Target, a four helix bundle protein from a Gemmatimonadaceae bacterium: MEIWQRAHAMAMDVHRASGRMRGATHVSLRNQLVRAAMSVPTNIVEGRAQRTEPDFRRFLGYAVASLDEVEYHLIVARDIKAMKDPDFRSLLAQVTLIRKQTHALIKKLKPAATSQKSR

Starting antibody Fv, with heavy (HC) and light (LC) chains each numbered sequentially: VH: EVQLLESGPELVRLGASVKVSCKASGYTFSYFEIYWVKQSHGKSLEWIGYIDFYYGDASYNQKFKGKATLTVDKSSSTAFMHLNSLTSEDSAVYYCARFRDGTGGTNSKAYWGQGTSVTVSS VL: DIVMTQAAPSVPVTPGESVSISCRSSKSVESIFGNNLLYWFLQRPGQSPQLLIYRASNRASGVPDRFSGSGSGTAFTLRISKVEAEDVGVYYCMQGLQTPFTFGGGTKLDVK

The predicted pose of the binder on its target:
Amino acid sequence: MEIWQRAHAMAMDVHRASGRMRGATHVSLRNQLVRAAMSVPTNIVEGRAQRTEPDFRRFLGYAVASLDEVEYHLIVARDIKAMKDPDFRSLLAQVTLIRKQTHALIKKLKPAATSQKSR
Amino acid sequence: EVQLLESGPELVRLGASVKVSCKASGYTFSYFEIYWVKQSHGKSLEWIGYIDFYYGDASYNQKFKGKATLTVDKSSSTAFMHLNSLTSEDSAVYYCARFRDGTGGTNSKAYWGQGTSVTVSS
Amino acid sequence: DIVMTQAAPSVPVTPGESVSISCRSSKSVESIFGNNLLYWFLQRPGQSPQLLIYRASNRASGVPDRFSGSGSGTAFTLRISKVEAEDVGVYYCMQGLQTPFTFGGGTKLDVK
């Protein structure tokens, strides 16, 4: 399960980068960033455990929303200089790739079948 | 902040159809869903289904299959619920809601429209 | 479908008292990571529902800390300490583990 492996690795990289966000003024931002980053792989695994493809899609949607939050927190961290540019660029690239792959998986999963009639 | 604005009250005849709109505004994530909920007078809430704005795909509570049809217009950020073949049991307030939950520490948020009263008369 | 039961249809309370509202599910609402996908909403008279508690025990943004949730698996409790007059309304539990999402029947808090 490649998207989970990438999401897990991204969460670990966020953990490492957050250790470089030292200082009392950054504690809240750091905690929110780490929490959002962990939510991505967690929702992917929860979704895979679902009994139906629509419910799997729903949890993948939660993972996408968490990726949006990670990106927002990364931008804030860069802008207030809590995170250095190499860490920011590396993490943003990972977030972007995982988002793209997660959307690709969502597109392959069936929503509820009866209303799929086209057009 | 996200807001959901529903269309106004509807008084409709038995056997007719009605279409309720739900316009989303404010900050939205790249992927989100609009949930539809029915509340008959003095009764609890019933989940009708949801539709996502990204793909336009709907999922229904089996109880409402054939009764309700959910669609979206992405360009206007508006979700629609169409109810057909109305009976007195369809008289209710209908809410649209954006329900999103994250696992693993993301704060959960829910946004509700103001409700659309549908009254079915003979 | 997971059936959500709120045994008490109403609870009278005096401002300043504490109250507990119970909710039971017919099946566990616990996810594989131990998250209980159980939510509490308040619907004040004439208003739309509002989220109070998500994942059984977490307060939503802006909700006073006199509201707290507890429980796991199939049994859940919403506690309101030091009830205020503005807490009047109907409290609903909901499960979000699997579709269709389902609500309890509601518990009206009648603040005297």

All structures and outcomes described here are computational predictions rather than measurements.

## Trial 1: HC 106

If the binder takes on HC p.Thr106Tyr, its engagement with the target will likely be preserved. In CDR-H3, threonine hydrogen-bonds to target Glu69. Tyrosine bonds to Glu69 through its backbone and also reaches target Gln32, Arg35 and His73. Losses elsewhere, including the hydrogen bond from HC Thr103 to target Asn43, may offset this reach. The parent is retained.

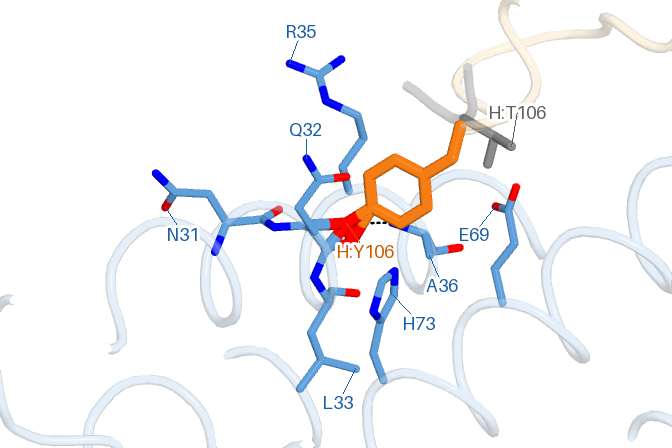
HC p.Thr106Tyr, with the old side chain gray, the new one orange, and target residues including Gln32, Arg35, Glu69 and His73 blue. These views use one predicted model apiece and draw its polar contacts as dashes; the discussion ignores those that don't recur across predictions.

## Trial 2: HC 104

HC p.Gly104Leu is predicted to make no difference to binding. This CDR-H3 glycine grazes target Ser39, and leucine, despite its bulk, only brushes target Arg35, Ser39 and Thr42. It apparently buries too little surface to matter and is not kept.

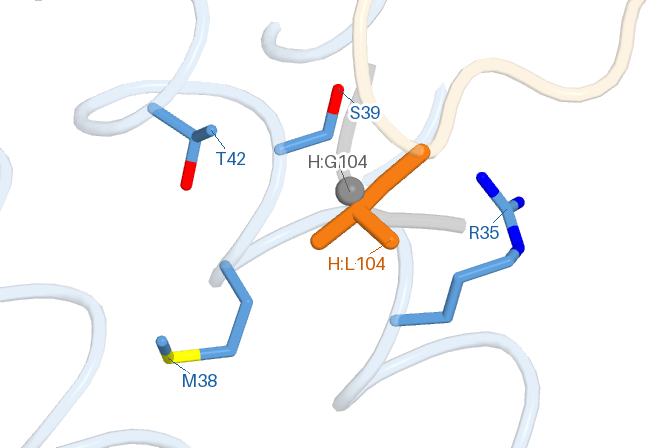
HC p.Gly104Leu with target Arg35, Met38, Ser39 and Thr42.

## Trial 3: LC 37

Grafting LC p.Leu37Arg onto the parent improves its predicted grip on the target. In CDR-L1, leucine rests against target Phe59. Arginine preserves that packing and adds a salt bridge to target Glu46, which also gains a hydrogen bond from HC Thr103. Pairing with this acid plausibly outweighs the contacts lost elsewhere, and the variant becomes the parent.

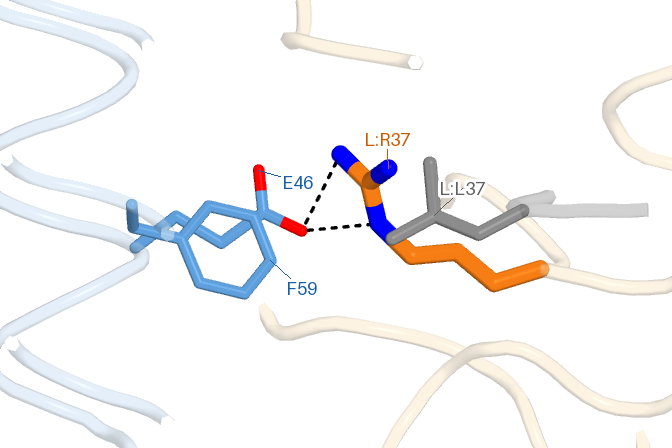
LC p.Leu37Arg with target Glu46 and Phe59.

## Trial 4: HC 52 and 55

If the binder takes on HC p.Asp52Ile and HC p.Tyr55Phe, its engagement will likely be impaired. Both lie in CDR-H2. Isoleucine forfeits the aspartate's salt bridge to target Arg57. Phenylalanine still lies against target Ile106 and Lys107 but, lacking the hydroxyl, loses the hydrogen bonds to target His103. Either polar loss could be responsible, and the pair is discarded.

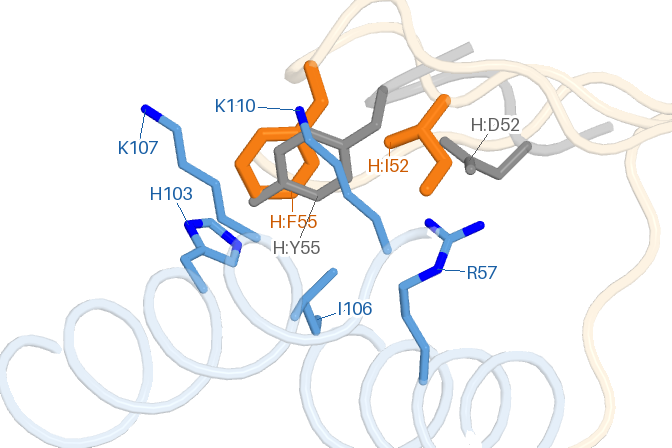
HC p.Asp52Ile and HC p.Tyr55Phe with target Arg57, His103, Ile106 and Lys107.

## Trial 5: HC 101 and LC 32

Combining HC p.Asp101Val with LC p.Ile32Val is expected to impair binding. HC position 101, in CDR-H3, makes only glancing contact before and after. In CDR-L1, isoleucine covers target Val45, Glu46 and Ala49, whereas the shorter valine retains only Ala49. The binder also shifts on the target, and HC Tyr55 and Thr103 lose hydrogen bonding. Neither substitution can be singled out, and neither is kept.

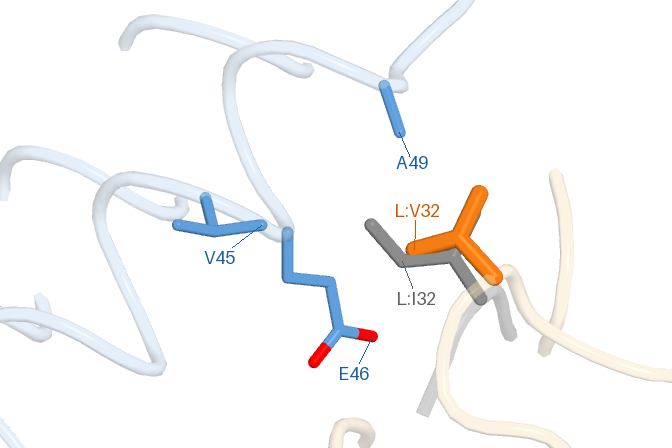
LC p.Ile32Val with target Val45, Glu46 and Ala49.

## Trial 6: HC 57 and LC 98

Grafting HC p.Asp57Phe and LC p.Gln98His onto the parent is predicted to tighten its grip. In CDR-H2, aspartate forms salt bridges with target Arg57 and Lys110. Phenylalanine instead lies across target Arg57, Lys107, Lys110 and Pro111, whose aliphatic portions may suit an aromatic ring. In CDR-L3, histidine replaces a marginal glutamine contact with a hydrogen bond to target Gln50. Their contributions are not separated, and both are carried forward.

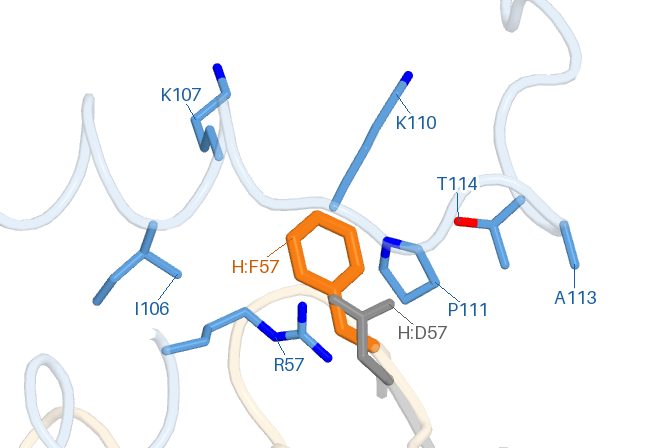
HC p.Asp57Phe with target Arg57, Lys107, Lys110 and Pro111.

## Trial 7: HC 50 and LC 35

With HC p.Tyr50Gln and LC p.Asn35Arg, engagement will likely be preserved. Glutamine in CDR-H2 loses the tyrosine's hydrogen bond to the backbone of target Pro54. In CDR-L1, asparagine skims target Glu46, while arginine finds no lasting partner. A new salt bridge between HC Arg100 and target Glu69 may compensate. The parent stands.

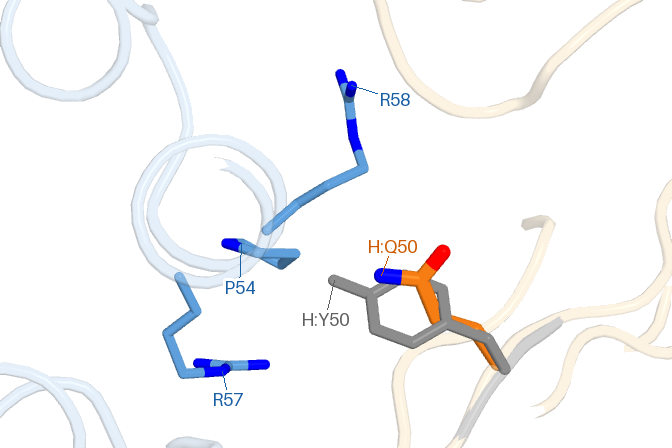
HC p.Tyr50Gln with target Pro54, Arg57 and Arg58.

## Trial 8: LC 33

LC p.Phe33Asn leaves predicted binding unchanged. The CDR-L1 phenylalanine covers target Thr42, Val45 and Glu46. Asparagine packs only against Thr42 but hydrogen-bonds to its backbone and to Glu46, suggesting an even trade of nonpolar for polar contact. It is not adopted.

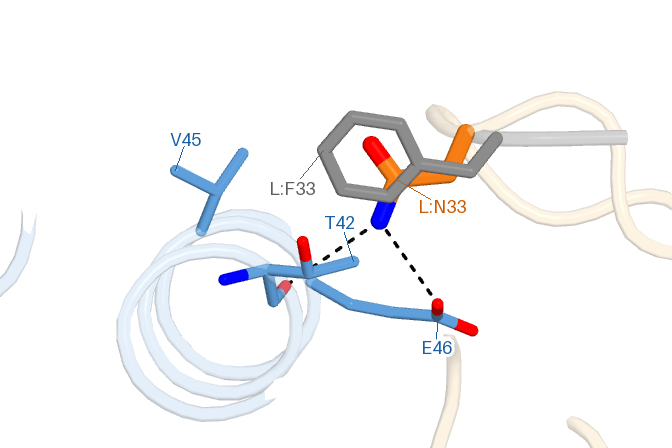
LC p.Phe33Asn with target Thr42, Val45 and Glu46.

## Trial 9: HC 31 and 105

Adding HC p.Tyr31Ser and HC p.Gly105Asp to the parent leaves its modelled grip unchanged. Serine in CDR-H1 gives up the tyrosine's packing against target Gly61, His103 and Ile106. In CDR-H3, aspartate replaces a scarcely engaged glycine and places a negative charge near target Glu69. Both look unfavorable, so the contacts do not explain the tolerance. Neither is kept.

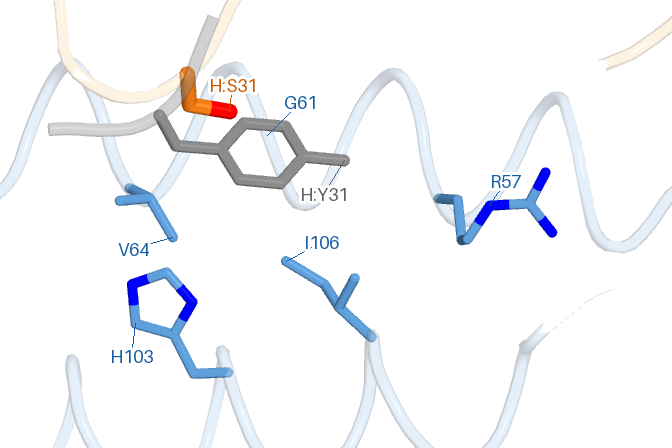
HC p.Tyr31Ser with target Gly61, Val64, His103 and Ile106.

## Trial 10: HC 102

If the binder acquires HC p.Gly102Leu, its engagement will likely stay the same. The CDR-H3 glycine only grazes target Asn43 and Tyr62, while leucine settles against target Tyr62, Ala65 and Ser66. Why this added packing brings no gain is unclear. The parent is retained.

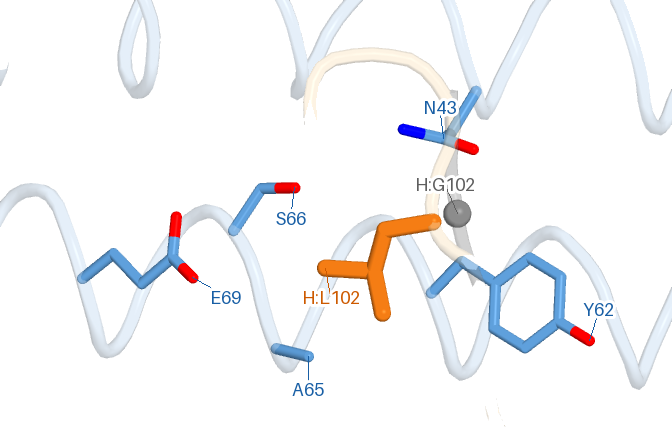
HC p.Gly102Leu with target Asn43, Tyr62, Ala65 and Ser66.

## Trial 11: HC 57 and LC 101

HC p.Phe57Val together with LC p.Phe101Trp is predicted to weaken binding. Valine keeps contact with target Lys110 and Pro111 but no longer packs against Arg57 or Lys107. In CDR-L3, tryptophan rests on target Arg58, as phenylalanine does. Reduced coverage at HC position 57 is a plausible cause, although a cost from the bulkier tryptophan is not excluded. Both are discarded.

.....

-- WORK TASK --
Set down exactly the lines above, from the line containing "## Trial 8: LC 33" through the line containing "## Trial 10: HC 102". Skip the pictures.

-- SOLUTION BELOW --
## Trial 8: LC 33

LC p.Phe33Asn leaves predicted binding unchanged. The CDR-L1 phenylalanine covers target Thr42, Val45 and Glu46. Asparagine packs only against Thr42 but hydrogen-bonds to its backbone and to Glu46, suggesting an even trade of nonpolar for polar contact. It is not adopted.

LC p.Phe33Asn with target Thr42, Val45 and Glu46.

## Trial 9: HC 31 and 105

Adding HC p.Tyr31Ser and HC p.Gly105Asp to the parent leaves its modelled grip unchanged. Serine in CDR-H1 gives up the tyrosine's packing against target Gly61, His103 and Ile106. In CDR-H3, aspartate replaces a scarcely engaged glycine and places a negative charge near target Glu69. Both look unfavorable, so the contacts do not explain the tolerance. Neither is kept.

HC p.Tyr31Ser with target Gly61, Val64, His103 and Ile106.

## Trial 10: HC 102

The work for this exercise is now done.